What you have to do
Skipping all pictures, please restate word for word the lines from the one that contains "L108F with target Ile11, Tyr50 and Pro77." through the last line of the entries.

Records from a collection
- - - -

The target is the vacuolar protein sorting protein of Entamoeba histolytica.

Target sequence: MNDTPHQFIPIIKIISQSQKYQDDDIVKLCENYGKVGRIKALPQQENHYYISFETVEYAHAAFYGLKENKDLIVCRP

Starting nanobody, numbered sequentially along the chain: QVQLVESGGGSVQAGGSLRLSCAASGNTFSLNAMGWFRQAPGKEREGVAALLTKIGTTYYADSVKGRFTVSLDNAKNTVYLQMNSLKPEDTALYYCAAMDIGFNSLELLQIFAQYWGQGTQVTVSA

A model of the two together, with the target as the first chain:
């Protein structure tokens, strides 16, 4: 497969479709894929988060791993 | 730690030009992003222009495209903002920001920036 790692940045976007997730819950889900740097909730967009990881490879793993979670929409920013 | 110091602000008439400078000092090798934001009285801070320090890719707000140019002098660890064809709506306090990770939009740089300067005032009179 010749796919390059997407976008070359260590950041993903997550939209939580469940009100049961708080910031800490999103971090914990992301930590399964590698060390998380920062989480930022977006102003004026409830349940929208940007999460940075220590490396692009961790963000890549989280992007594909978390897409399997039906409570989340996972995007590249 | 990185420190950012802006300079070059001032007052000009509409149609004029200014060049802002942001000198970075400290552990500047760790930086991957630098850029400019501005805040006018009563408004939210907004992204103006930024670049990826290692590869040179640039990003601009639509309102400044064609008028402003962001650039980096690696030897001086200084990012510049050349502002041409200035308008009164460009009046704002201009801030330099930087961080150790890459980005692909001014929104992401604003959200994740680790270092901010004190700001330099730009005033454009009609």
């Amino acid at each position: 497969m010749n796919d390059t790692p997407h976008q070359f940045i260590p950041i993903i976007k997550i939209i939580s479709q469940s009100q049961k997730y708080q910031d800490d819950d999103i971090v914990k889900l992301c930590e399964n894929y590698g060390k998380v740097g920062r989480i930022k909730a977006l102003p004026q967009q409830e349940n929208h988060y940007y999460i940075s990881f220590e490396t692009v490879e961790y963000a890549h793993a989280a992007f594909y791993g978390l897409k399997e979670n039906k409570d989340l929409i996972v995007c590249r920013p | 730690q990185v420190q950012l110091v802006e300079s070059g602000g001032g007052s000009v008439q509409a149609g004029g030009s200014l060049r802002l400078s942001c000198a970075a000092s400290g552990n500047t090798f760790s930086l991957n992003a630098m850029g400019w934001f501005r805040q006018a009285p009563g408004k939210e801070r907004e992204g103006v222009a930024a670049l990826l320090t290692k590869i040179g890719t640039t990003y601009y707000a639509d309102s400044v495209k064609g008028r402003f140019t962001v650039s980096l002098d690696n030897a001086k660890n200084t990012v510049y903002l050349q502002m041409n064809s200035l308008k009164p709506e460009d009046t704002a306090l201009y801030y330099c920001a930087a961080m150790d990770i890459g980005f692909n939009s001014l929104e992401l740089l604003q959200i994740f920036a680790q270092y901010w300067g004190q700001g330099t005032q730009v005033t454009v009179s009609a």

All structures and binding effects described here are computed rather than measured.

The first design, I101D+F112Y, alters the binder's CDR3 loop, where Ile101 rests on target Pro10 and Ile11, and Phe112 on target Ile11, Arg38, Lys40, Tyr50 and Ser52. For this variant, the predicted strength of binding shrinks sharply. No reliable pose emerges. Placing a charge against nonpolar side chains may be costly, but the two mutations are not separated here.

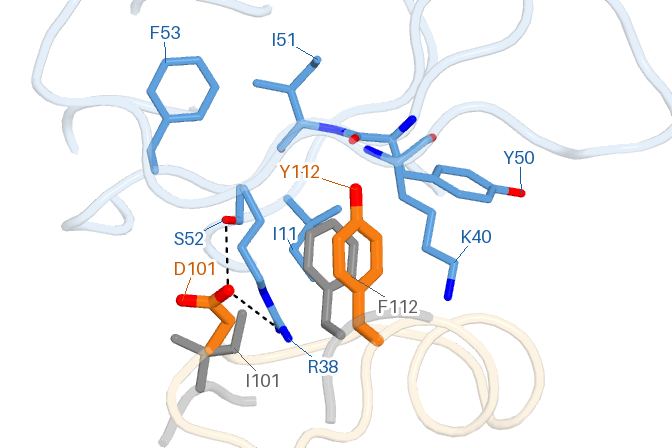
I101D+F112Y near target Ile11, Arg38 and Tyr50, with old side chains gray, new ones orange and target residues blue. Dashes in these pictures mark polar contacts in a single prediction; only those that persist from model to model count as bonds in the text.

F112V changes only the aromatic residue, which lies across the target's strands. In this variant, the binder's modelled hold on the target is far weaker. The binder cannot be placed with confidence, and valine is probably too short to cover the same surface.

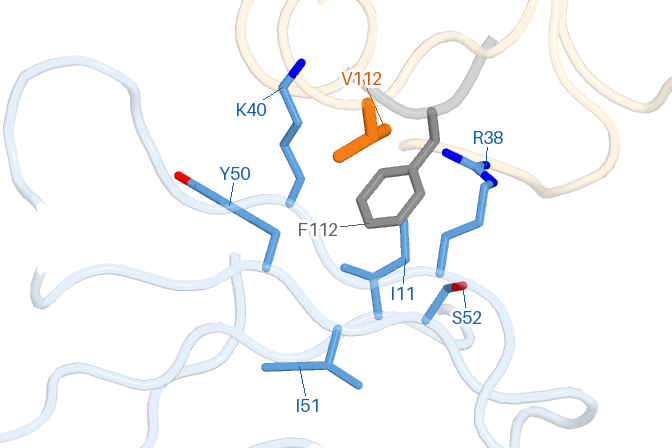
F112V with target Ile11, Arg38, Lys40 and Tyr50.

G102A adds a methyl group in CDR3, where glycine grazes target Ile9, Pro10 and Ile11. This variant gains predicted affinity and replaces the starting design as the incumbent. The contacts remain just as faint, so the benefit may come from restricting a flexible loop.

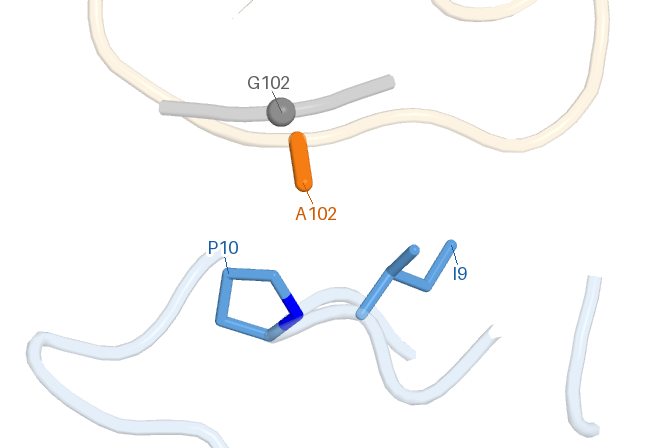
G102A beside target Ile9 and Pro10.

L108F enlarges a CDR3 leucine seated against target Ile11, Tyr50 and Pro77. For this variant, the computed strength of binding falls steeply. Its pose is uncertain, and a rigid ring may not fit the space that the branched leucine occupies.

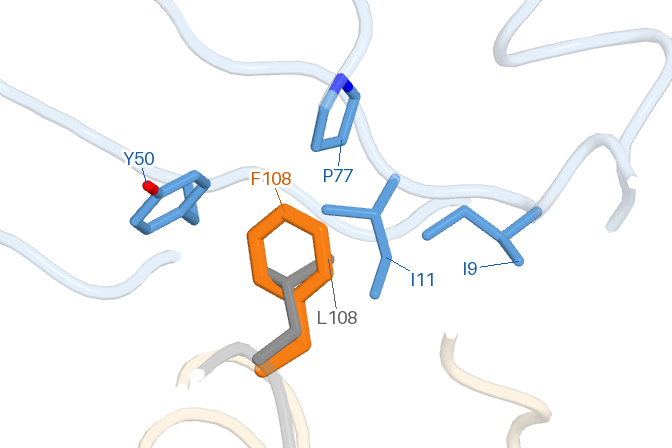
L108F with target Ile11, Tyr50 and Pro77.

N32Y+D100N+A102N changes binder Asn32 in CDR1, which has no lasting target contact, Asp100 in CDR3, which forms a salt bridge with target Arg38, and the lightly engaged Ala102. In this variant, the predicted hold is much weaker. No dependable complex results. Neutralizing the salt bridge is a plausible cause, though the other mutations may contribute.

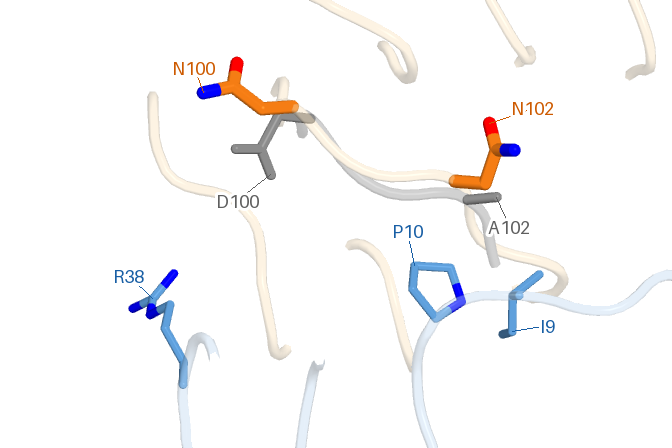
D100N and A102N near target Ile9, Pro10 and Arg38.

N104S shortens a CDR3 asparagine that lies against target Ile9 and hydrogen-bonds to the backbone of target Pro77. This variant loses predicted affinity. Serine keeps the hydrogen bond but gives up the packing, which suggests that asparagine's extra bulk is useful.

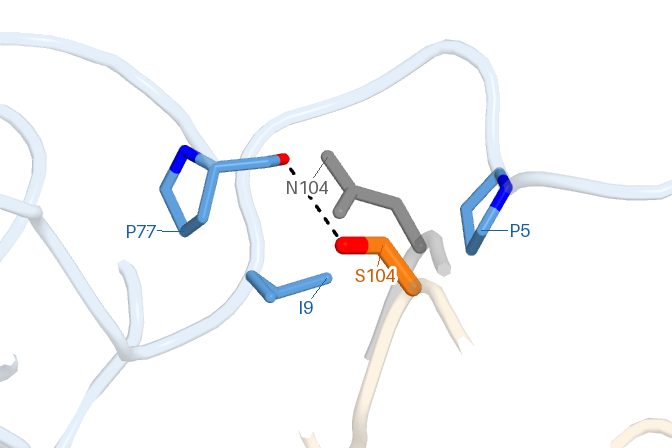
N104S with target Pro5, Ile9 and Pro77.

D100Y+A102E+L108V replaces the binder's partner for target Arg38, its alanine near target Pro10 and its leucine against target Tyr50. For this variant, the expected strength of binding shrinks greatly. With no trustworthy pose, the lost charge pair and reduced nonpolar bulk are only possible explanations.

- - - -

The completed task
L108F with target Ile11, Tyr50 and Pro77.

N32Y+D100N+A102N changes binder Asn32 in CDR1, which has no lasting target contact, Asp100 in CDR3, which forms a salt bridge with target Arg38, and the lightly engaged Ala102. In this variant, the predicted hold is much weaker. No dependable complex results. Neutralizing the salt bridge is a plausible cause, though the other mutations may contribute.

D100N and A102N near target Ile9, Pro10 and Arg38.

N104S shortens a CDR3 asparagine that lies against target Ile9 and hydrogen-bonds to the backbone of target Pro77. This variant loses predicted affinity. Serine keeps the hydrogen bond but gives up the packing, which suggests that asparagine's extra bulk is useful.

N104S with target Pro5, Ile9 and Pro77.

D100Y+A102E+L108V replaces the binder's partner for target Arg38, its alanine near target Pro10 and its leucine against target Tyr50. For this variant, the expected strength of binding shrinks greatly. With no trustworthy pose, the lost charge pair and reduced nonpolar bulk are only possible explanations.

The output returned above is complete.